## DATA EXTRACT:
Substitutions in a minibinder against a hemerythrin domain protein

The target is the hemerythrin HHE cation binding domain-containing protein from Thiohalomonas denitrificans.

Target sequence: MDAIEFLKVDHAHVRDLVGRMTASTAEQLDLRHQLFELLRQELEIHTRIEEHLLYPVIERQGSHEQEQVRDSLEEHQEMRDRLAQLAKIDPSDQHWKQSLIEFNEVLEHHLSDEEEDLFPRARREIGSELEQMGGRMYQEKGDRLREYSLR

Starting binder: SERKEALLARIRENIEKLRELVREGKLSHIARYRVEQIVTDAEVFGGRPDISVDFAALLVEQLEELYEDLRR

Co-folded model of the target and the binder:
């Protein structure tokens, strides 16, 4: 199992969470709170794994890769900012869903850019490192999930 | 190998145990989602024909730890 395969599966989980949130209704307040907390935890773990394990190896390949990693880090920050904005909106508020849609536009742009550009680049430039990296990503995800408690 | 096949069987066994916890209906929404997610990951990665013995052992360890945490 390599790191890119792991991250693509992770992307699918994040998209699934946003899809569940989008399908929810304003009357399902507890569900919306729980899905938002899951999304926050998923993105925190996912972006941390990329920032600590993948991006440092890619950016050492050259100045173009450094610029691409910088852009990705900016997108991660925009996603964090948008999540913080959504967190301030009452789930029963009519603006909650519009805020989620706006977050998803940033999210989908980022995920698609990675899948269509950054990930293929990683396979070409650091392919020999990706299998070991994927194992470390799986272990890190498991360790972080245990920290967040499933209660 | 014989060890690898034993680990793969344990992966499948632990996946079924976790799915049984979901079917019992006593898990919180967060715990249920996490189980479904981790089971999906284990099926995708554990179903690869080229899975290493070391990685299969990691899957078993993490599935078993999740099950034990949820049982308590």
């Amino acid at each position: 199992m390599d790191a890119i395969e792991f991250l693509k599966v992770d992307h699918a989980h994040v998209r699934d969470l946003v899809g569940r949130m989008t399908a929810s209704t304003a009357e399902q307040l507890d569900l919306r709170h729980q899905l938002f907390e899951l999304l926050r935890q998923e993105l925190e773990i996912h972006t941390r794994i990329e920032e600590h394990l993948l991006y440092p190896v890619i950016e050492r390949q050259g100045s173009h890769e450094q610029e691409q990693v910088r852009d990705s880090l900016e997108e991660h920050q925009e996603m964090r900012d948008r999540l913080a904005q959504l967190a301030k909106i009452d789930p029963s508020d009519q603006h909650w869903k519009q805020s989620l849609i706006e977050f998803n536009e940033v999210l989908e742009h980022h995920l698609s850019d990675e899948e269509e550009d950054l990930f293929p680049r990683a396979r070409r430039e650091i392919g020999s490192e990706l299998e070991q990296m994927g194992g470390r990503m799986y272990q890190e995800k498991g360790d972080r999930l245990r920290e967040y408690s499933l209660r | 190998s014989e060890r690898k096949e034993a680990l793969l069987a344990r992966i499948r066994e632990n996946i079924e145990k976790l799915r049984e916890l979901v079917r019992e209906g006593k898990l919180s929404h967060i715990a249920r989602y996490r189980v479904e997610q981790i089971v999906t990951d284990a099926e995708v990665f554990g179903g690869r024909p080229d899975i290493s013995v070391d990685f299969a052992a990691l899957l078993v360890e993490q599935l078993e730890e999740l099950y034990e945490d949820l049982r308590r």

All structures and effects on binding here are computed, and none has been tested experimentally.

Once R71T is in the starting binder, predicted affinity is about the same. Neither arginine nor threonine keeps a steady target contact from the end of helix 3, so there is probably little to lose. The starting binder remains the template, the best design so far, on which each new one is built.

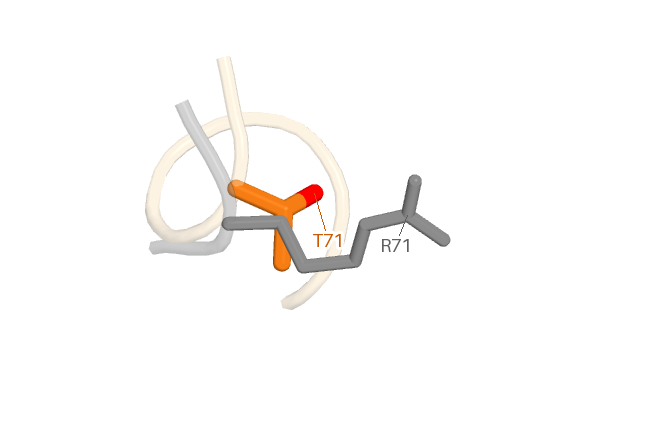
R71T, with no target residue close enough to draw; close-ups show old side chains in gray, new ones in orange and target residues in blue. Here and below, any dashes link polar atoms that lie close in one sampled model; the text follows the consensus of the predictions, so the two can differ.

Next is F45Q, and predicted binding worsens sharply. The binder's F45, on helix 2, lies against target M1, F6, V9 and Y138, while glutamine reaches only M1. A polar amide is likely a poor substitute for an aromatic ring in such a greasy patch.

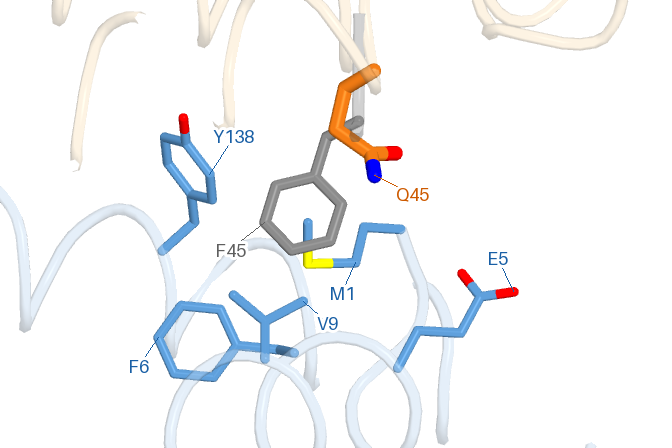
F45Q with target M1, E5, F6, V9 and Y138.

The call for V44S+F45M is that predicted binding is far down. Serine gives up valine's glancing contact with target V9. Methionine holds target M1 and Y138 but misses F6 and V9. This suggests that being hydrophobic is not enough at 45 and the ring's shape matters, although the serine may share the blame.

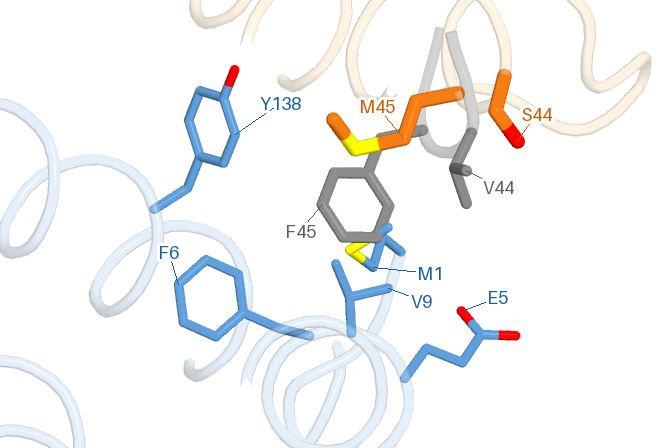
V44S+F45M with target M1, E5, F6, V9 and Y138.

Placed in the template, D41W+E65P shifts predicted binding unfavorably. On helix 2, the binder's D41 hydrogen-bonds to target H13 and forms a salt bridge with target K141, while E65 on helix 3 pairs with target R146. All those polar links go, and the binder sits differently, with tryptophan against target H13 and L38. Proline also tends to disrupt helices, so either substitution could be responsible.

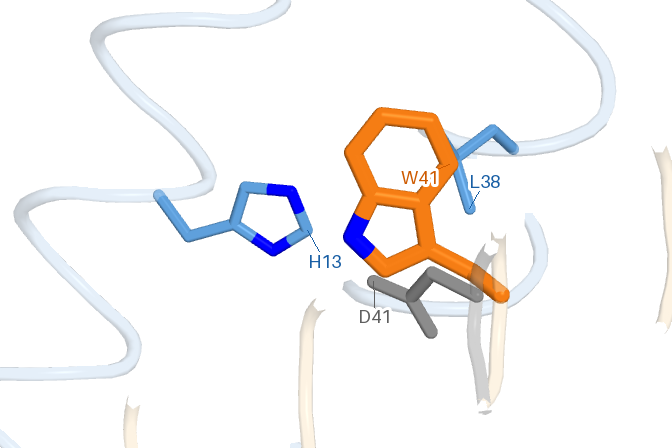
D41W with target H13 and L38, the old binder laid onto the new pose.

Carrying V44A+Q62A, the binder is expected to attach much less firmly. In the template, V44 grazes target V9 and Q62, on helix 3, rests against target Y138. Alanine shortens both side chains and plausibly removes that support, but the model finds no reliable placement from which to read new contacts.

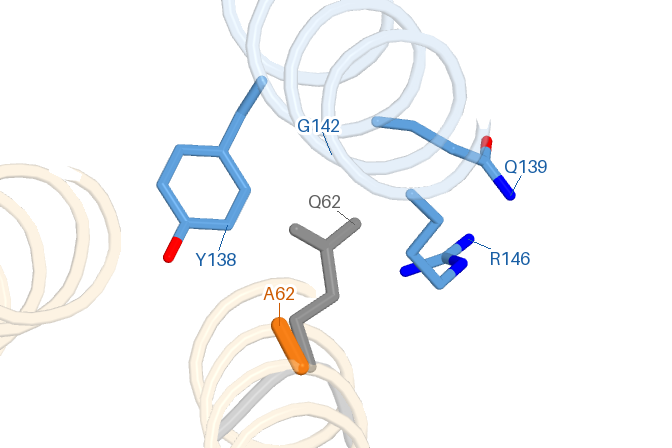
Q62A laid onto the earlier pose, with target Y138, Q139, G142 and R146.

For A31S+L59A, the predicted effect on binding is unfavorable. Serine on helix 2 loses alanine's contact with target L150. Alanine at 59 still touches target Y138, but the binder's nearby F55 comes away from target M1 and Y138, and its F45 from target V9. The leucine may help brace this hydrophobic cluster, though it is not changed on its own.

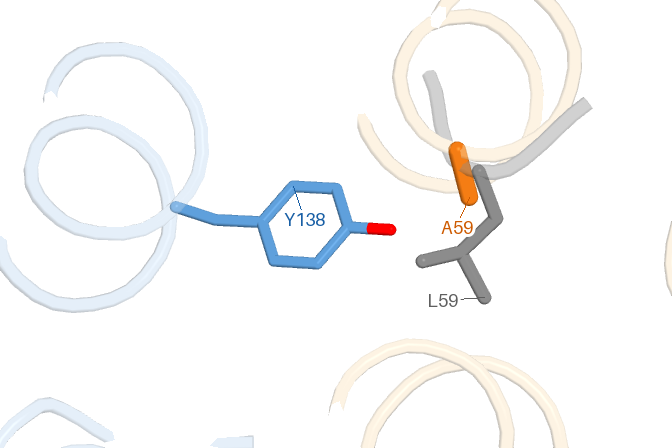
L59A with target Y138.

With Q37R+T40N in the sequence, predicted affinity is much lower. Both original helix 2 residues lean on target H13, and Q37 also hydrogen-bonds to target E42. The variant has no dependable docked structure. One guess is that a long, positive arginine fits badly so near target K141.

## DIRECTIONS FOR THIS TASK:
In the entries above, the lines between the one holding "All structures and" and the one holding "Once R71T is", inclusive, are to be printed exactly as written, and those alone.

## PROBLEM SOLUTION:
All structures and effects on binding here are computed, and none has been tested experimentally.

Once R71T is in the starting binder, predicted affinity is about the same. Neither arginine nor threonine keeps a steady target contact from the end of helix 3, so there is probably little to lose. The starting binder remains the template, the best design so far, on which each new one is built.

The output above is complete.